Work to be completed -> The answer is an exact copy of the lines from the one with "Reply: No, more" to the end of the listing below, pictures left out.

Data supplied ->
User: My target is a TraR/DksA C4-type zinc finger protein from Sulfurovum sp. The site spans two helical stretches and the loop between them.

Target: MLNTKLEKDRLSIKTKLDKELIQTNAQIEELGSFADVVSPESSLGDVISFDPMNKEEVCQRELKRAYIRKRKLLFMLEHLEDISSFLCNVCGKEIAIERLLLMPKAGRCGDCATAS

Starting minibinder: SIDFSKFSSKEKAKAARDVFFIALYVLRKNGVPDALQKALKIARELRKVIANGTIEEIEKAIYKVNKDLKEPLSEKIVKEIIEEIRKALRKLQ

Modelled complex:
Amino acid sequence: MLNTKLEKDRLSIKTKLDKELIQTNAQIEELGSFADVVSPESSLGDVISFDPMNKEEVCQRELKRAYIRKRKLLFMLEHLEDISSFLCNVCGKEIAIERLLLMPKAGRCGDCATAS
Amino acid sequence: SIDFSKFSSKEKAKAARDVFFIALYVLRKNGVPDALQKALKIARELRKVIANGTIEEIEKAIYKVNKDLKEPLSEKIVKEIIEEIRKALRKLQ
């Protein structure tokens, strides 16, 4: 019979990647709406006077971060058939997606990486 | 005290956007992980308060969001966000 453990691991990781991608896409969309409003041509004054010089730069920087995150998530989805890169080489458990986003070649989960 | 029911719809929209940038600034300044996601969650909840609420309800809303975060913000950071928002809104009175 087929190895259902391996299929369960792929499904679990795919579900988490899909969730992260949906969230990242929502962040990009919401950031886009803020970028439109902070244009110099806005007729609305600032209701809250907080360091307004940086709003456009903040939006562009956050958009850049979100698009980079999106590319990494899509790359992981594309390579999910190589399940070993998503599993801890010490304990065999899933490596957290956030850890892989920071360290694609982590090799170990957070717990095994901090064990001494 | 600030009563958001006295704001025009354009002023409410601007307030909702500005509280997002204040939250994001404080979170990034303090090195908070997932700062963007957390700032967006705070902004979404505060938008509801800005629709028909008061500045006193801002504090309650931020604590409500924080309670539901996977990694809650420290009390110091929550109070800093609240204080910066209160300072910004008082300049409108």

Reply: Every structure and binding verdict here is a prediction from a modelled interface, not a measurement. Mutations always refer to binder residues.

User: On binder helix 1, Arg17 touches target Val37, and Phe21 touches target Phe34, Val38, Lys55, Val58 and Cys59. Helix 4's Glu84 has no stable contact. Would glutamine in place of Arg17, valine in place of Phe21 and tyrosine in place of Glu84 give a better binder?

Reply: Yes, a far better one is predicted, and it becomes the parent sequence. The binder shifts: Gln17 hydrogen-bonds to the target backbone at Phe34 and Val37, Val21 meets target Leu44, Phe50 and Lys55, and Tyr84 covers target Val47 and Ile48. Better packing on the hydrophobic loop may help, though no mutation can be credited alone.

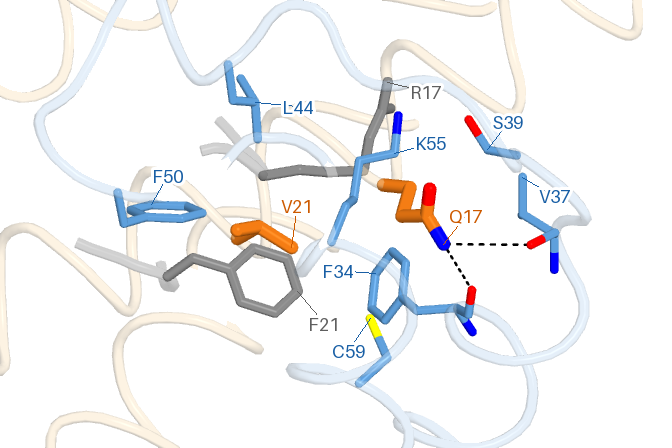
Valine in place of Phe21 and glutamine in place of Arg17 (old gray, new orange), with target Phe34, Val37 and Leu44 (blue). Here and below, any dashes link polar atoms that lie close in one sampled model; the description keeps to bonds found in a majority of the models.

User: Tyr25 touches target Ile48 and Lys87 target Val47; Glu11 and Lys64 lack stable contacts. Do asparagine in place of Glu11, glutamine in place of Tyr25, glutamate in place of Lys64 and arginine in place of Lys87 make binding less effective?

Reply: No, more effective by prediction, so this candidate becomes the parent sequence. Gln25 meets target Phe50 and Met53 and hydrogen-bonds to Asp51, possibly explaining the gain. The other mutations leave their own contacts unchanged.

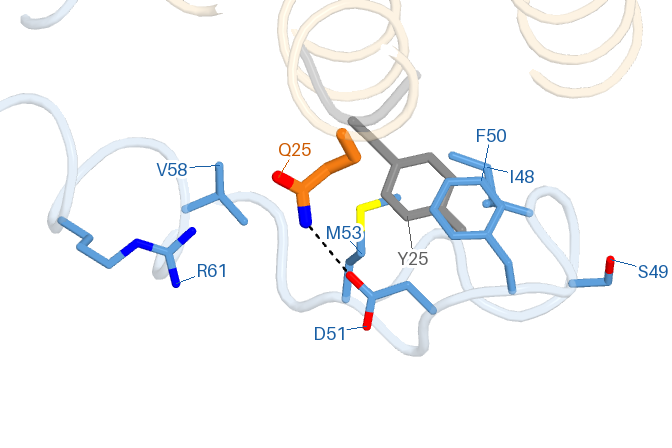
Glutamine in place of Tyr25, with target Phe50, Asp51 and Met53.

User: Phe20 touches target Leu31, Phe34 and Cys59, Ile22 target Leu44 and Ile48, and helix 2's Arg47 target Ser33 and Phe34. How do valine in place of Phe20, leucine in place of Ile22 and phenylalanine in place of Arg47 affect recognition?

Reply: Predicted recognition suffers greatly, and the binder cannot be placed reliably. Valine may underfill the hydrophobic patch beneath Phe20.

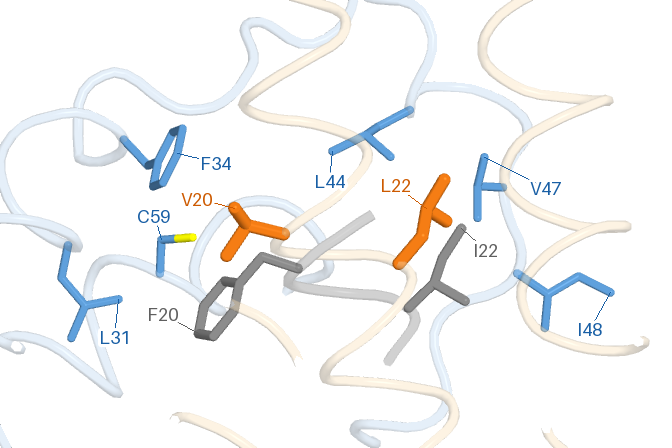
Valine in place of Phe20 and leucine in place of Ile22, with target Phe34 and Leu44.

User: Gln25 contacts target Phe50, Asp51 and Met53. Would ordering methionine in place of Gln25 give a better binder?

Solution ->
Reply: No, more effective by prediction, so this candidate becomes the parent sequence. Gln25 meets target Phe50 and Met53 and hydrogen-bonds to Asp51, possibly explaining the gain. The other mutations leave their own contacts unchanged.

Glutamine in place of Tyr25, with target Phe50, Asp51 and Met53.

User: Phe20 touches target Leu31, Phe34 and Cys59, Ile22 target Leu44 and Ile48, and helix 2's Arg47 target Ser33 and Phe34. How do valine in place of Phe20, leucine in place of Ile22 and phenylalanine in place of Arg47 affect recognition?

Reply: Predicted recognition suffers greatly, and the binder cannot be placed reliably. Valine may underfill the hydrophobic patch beneath Phe20.

Valine in place of Phe20 and leucine in place of Ile22, with target Phe34 and Leu44.

User: Gln25 contacts target Phe50, Asp51 and Met53. Would ordering methionine in place of Gln25 give a better binder?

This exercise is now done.